Aoki does Kendo practise. In comes Gaya! She calls him Oraboni and is quite unhappy about his deeds. Yeah, but he is SO HOT, Gaya! Can't you see? Aoki has it all under control (he thinks). Grabbing the girl revealed all the major players - Jae-hwa, Seul ... and Jung-tae. It's Jung-tae they need and want. He set a trap and he will capture him tonight.
JoAnne: Dammit. I'm pretty sure this won't be good for Jung Tae.
kakashi: I so don't care. Look at him ....... (God, he's beautiful.)

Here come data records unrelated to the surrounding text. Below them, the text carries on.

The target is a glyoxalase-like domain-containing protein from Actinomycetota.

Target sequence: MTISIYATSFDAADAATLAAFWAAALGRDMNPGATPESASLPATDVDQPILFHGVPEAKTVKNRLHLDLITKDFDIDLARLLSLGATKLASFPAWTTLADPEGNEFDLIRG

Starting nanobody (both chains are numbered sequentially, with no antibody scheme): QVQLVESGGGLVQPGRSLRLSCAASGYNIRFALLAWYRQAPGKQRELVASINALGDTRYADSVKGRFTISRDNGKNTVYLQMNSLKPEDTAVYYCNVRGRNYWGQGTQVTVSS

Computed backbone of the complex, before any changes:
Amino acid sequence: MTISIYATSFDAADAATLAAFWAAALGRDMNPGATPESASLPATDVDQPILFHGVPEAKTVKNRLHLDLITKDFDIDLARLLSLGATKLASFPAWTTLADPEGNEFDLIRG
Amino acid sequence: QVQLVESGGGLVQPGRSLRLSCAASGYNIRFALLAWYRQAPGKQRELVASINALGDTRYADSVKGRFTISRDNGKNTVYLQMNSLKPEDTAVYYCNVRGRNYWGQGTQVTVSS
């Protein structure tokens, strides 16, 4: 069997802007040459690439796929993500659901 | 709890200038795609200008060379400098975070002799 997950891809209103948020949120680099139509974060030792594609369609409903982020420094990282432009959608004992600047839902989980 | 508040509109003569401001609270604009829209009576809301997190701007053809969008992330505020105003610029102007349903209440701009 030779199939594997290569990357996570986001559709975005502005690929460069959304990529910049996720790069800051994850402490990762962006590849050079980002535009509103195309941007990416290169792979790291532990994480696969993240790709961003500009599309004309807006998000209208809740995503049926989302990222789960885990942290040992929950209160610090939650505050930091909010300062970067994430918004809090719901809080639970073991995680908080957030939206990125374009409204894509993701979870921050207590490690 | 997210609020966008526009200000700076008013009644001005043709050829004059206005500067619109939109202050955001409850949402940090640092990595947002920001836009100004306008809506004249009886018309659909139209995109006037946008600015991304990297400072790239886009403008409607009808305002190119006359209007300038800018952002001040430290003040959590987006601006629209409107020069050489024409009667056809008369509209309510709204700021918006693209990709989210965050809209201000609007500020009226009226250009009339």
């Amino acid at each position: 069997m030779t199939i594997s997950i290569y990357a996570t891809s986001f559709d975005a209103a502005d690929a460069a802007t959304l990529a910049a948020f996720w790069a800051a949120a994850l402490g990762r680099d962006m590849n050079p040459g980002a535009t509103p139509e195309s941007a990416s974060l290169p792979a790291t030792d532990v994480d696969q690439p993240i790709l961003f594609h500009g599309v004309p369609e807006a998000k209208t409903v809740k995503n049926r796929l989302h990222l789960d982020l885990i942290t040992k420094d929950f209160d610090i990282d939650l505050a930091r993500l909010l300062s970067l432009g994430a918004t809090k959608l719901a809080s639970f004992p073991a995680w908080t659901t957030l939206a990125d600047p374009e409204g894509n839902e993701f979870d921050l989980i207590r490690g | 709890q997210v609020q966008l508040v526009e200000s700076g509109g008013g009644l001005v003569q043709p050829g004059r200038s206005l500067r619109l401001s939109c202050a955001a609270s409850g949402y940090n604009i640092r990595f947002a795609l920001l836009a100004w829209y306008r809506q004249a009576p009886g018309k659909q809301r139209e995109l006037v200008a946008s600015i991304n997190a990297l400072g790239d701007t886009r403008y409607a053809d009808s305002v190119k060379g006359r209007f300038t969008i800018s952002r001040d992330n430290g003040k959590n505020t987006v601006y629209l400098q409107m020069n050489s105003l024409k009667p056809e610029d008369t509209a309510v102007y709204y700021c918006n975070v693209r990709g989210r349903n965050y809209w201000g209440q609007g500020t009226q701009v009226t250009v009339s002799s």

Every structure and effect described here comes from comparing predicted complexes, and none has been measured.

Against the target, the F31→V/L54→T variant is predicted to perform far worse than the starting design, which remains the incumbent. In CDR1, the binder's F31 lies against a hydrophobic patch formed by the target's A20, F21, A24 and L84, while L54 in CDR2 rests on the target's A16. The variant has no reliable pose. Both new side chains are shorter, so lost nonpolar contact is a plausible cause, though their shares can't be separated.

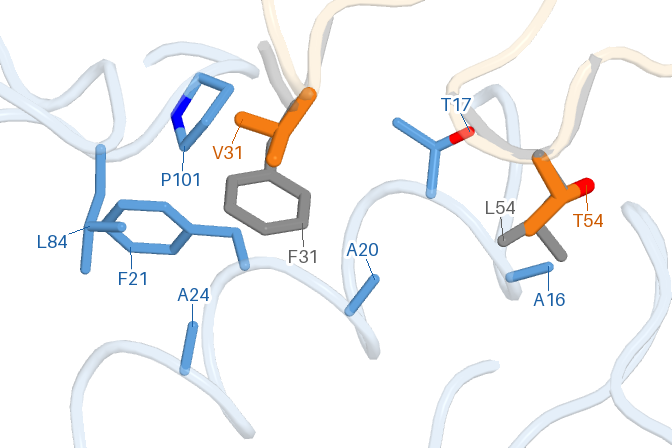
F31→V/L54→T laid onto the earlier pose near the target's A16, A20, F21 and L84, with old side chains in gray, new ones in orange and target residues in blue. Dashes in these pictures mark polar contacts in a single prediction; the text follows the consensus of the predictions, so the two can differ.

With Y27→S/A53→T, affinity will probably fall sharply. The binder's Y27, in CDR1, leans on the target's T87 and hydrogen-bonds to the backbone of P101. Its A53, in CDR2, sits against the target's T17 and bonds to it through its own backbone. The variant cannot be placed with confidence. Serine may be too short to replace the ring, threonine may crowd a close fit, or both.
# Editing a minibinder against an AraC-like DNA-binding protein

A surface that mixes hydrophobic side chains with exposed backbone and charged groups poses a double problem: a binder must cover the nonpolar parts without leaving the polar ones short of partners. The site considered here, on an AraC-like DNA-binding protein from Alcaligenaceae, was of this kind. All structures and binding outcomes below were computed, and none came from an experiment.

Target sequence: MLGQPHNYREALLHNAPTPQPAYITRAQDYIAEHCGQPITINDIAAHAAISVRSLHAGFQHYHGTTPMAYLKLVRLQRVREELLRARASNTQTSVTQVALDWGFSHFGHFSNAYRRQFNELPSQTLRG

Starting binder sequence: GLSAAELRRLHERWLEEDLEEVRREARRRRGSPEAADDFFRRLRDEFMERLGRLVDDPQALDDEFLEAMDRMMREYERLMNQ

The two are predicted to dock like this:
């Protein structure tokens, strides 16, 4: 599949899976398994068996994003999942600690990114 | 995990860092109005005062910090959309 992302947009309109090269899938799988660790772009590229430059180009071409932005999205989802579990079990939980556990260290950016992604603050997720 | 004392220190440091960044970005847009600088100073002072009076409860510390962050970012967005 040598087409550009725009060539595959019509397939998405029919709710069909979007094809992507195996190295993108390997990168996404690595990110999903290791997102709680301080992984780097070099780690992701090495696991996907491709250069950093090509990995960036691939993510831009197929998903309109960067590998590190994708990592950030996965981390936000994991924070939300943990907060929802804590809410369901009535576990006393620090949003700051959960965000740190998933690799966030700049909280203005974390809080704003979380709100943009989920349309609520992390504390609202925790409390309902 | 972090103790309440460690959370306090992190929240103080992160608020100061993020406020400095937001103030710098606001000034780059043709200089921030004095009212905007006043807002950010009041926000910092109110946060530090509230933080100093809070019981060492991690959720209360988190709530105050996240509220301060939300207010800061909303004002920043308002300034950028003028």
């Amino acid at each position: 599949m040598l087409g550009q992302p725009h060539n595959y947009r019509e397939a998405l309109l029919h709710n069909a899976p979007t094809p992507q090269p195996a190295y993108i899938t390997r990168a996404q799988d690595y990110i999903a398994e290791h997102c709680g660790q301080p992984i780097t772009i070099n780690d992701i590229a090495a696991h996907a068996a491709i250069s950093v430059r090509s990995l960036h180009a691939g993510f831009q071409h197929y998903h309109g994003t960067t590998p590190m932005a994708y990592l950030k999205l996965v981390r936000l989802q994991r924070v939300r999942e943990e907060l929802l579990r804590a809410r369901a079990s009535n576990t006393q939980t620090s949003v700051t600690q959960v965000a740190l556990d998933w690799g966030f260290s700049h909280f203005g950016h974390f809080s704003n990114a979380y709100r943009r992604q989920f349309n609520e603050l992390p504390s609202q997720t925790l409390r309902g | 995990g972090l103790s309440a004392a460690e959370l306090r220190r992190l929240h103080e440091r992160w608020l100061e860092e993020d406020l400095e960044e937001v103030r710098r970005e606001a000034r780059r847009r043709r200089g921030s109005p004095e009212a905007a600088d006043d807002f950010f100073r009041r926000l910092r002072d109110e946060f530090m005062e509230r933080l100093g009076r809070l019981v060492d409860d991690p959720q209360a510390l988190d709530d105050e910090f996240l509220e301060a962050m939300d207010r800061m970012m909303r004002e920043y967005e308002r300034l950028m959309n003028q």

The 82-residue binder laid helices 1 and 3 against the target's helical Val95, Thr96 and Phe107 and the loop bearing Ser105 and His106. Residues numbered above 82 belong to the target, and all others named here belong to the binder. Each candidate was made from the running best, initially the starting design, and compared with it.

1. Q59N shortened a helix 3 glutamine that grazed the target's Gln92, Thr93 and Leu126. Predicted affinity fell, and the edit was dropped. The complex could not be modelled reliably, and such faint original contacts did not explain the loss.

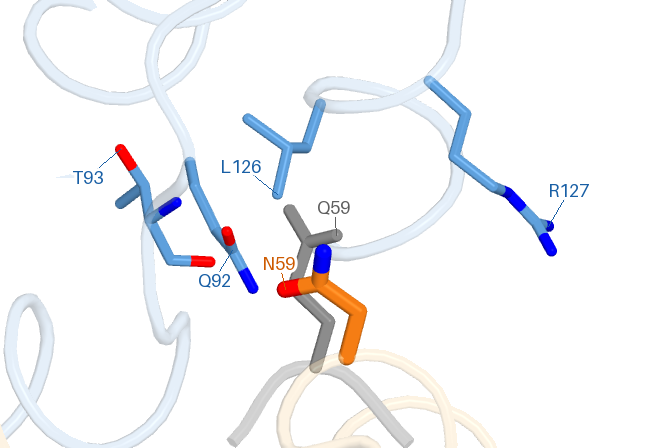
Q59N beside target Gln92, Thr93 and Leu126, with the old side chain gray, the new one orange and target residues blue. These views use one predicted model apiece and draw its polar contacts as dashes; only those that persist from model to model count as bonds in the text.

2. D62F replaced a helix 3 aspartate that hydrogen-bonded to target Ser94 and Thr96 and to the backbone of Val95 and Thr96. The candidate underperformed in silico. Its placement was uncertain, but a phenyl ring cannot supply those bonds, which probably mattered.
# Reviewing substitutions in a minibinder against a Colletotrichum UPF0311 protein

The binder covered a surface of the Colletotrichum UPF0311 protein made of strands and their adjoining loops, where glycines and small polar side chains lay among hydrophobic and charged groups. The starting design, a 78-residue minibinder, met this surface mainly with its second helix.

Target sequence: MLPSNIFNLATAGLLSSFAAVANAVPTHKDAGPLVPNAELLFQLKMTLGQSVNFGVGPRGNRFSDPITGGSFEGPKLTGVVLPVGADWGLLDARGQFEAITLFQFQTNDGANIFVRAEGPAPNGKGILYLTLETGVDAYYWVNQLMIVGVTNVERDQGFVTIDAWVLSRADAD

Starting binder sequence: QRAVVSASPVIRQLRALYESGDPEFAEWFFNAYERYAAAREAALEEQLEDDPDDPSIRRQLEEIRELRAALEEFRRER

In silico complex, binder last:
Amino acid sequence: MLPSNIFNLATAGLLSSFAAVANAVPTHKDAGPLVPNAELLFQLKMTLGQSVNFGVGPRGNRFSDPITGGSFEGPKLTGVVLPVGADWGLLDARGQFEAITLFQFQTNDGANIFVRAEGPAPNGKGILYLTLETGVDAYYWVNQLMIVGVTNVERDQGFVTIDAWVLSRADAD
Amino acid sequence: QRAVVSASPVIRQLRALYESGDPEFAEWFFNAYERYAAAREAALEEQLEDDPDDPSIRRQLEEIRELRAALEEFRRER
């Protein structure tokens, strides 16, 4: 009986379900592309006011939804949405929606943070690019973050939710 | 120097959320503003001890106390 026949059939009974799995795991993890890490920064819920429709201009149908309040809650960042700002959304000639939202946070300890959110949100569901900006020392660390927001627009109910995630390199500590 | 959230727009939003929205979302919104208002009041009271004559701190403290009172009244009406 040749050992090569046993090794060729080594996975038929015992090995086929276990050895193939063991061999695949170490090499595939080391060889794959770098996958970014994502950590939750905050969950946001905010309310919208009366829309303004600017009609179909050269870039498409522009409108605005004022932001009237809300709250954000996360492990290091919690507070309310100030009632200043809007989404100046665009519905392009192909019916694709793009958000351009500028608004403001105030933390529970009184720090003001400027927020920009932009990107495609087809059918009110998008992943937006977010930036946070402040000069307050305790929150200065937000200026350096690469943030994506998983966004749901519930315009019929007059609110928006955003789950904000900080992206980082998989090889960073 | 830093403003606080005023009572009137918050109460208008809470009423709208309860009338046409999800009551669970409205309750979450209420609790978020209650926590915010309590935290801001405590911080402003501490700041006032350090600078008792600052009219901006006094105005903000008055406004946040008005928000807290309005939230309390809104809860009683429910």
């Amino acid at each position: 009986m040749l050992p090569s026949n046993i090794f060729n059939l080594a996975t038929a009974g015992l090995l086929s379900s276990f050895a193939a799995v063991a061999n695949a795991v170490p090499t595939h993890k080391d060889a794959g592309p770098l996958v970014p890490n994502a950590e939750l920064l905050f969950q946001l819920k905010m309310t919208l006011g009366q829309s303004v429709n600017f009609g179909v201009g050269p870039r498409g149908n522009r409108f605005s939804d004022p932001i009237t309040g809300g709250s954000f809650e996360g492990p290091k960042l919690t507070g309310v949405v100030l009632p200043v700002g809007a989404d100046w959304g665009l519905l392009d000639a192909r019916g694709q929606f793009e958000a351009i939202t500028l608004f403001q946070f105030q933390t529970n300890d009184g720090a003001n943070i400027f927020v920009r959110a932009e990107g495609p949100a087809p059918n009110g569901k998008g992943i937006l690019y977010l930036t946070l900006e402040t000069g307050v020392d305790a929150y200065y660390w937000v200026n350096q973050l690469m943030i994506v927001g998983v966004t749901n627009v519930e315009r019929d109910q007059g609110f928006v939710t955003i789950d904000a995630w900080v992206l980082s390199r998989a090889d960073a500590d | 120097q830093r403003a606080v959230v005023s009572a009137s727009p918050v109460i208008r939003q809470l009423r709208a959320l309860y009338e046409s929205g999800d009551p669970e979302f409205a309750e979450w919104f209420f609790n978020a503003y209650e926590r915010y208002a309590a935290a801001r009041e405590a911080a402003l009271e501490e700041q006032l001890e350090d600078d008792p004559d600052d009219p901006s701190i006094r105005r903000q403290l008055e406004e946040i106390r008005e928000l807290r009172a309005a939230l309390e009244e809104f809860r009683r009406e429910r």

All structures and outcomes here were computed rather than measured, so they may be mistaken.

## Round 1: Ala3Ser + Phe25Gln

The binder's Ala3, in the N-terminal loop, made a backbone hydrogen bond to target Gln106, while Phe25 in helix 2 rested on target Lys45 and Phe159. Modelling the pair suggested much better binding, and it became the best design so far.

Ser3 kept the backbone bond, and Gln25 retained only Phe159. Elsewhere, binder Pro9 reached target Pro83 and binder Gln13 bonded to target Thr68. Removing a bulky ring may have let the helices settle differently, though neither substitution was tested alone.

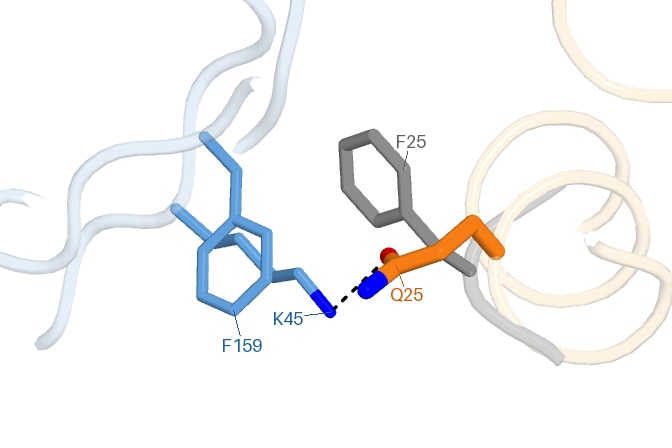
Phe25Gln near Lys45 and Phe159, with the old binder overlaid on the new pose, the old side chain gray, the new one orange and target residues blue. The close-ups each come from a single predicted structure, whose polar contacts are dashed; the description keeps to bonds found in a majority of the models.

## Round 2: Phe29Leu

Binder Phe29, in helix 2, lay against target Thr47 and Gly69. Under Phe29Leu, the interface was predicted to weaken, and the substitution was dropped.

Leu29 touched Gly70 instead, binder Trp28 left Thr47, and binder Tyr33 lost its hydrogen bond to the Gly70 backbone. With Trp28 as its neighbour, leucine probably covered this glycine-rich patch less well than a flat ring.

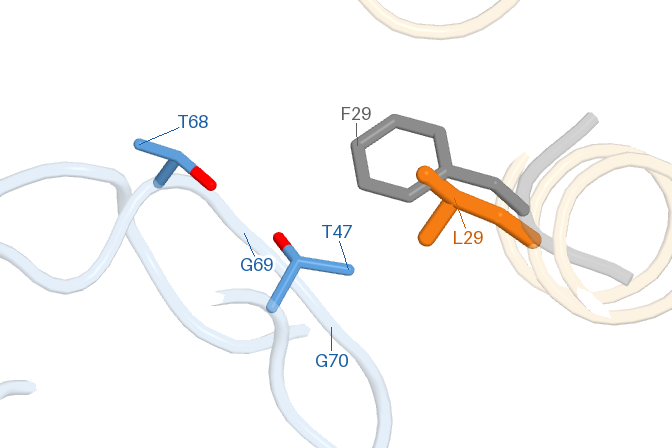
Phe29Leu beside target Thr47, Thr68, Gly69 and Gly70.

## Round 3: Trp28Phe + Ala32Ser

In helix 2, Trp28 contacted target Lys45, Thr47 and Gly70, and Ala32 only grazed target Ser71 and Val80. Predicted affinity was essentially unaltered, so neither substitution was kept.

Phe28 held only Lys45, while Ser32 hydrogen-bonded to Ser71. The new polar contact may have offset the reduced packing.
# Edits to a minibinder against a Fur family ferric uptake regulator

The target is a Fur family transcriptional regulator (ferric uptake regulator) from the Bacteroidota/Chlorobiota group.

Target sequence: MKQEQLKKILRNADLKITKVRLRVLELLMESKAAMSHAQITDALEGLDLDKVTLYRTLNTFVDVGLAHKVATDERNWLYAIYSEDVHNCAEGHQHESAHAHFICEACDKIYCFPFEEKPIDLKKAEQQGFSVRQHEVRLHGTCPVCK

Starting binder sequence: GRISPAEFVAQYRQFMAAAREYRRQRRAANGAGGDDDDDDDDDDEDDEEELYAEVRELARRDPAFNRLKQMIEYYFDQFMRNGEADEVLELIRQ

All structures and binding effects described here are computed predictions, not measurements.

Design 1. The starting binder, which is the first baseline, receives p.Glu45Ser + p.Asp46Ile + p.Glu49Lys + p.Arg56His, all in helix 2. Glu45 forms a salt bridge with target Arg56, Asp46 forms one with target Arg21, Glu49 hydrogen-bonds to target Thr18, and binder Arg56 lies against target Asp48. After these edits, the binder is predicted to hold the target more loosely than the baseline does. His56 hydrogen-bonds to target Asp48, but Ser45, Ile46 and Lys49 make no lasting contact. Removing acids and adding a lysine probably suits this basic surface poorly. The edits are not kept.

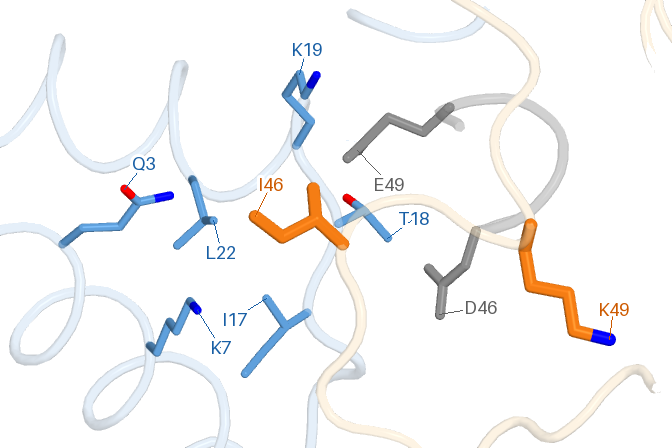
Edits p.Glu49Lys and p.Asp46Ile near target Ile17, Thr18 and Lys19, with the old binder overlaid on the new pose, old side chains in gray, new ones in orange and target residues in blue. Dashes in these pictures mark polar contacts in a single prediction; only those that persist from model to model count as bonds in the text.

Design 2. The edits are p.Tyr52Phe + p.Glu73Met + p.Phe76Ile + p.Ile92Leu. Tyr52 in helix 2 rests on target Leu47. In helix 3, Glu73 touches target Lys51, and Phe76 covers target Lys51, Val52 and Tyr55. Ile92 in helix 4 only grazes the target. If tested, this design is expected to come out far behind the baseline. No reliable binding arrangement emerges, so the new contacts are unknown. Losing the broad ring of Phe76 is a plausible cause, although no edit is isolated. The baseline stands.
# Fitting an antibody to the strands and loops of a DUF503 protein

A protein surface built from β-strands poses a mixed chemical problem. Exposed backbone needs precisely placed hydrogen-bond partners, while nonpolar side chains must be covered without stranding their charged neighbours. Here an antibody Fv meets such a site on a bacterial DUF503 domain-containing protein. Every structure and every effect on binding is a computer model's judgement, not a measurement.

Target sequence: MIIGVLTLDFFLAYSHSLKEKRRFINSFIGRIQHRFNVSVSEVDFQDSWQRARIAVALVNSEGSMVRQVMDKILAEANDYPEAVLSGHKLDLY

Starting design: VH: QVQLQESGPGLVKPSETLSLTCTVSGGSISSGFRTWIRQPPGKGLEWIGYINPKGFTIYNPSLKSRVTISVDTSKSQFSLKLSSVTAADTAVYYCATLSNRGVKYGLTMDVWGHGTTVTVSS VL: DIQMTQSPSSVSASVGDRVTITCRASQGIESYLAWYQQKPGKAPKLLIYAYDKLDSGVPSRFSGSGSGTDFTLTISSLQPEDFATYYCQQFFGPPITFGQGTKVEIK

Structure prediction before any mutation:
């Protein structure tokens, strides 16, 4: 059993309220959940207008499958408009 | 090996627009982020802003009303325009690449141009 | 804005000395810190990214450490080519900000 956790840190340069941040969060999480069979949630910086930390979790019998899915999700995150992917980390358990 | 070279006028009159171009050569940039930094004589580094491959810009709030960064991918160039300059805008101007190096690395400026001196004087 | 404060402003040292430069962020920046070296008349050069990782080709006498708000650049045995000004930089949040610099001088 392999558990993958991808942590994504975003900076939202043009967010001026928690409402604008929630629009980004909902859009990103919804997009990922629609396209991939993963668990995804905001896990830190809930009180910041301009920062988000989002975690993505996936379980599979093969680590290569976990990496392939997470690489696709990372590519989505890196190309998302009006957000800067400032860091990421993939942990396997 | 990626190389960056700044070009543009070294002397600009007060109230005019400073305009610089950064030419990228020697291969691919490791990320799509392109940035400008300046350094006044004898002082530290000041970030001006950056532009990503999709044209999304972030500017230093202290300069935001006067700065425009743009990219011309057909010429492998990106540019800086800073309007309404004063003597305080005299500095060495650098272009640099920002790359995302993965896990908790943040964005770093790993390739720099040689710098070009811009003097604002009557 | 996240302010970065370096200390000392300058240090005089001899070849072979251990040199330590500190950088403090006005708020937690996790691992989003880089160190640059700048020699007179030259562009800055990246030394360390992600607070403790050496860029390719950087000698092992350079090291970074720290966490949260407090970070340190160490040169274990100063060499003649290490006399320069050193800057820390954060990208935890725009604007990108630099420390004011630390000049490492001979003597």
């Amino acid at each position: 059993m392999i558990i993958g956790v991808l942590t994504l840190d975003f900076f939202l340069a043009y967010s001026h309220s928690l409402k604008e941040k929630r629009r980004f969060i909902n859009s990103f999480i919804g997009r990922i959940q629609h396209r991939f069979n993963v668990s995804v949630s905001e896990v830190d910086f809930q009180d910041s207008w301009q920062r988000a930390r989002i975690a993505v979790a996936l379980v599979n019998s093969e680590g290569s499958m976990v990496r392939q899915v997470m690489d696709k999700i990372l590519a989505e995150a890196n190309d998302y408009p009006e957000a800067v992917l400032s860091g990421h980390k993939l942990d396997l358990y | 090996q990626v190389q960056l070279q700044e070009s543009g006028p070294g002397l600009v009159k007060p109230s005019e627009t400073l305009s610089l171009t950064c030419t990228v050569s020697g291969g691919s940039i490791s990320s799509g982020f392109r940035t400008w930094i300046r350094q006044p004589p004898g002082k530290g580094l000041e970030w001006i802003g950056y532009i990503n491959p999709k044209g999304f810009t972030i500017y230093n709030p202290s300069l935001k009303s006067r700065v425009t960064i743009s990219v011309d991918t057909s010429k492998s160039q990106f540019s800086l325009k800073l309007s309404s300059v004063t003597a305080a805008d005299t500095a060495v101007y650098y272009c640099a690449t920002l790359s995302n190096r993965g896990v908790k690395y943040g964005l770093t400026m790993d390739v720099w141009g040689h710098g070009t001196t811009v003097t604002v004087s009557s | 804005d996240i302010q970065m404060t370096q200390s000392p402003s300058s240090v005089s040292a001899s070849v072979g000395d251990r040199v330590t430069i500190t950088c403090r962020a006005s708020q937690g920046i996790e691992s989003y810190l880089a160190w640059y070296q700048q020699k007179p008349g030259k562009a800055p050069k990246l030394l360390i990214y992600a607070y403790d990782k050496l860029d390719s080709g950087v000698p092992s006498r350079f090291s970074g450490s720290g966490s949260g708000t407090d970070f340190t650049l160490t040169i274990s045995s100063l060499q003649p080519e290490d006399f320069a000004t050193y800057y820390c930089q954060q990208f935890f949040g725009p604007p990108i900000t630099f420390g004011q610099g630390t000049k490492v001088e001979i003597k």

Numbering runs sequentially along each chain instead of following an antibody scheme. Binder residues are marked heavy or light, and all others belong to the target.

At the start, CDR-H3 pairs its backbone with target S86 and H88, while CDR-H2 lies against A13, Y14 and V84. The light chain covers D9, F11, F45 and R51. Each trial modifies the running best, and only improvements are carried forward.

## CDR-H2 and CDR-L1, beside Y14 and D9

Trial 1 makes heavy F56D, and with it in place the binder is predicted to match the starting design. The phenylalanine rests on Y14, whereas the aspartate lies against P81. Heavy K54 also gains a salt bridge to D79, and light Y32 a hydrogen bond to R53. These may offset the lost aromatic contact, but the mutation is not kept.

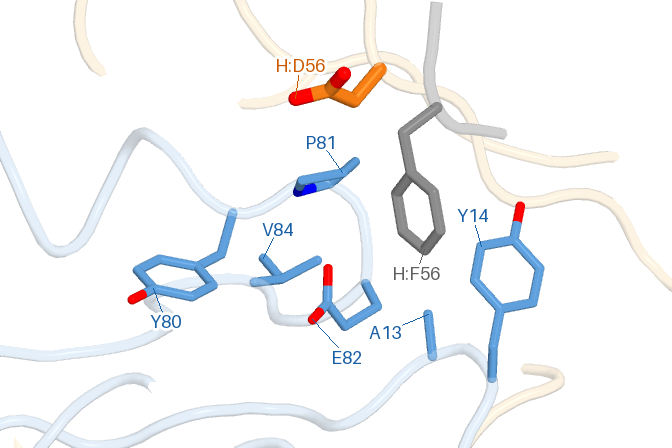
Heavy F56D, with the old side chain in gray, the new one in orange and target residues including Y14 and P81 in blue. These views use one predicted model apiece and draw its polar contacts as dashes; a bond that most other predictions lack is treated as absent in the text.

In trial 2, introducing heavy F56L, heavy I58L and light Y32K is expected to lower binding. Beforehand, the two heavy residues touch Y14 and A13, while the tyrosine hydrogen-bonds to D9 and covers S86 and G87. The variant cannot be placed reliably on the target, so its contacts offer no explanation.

The Prison-Breakers scale the walls ... yeah, well. Not how you would do it in real life, but hey, it's good enough. They overpower some guards and run to Ok-ryeon's cell, and ... she isn't there. Oh shit. Alarms start ringing. It's a trap! Aoki likens Jung-tae to a stupid fish, which makes me giggle cause it's totally true. Jung-tae still doesn't use his head - instead of thinking about WHY Aoki set a trap, he is only interested in his stupid girl. And now, he wants to see how good of a fighter Jung-tae is - and his men step forward.
JoAnne: Ah, shit.
Stop being a coward, says Jung-tae and fight me directly. Oh yes. Aoki is now pissed off and they will fight ... to death. Outside! Now! I'm so proud of Yoon Hyun-min! He is so good!
JoAnne: Death fights between two characters we continue to want to see on the screen are a PROBLEM Kakashi. Not something to cheer about.
Outside, it starts ... oh dear. This is serious. And I can't even say with certainty on whose side I'm on!
JoAnne: Repeat after me: Aoki is Evil, Jung Tae is Not Evil.
kakashi: Yeah, JoAnne ... where is Aka? 


Oh my. I really, really, REALLY want to see this show to the end. Sure, it's sometimes incredibly boring, cause what really happens? But it's not at all boring because LOOK AT THESE MEN! Objectively speaking, the script probably gets a 4 out of 10, or even a 3, but I simply do not care. I love them. I love them all.
JoAnne: I love them. I love them. I'd say the bones of the story are probably a 7 or an 8 but the handling of it is maybe a 4 or 5.  Everything else is a 9 or 10 or even sometimes an 11 though, so you won't hear any complaints out of me.
It's not Dobi but it's something, at least.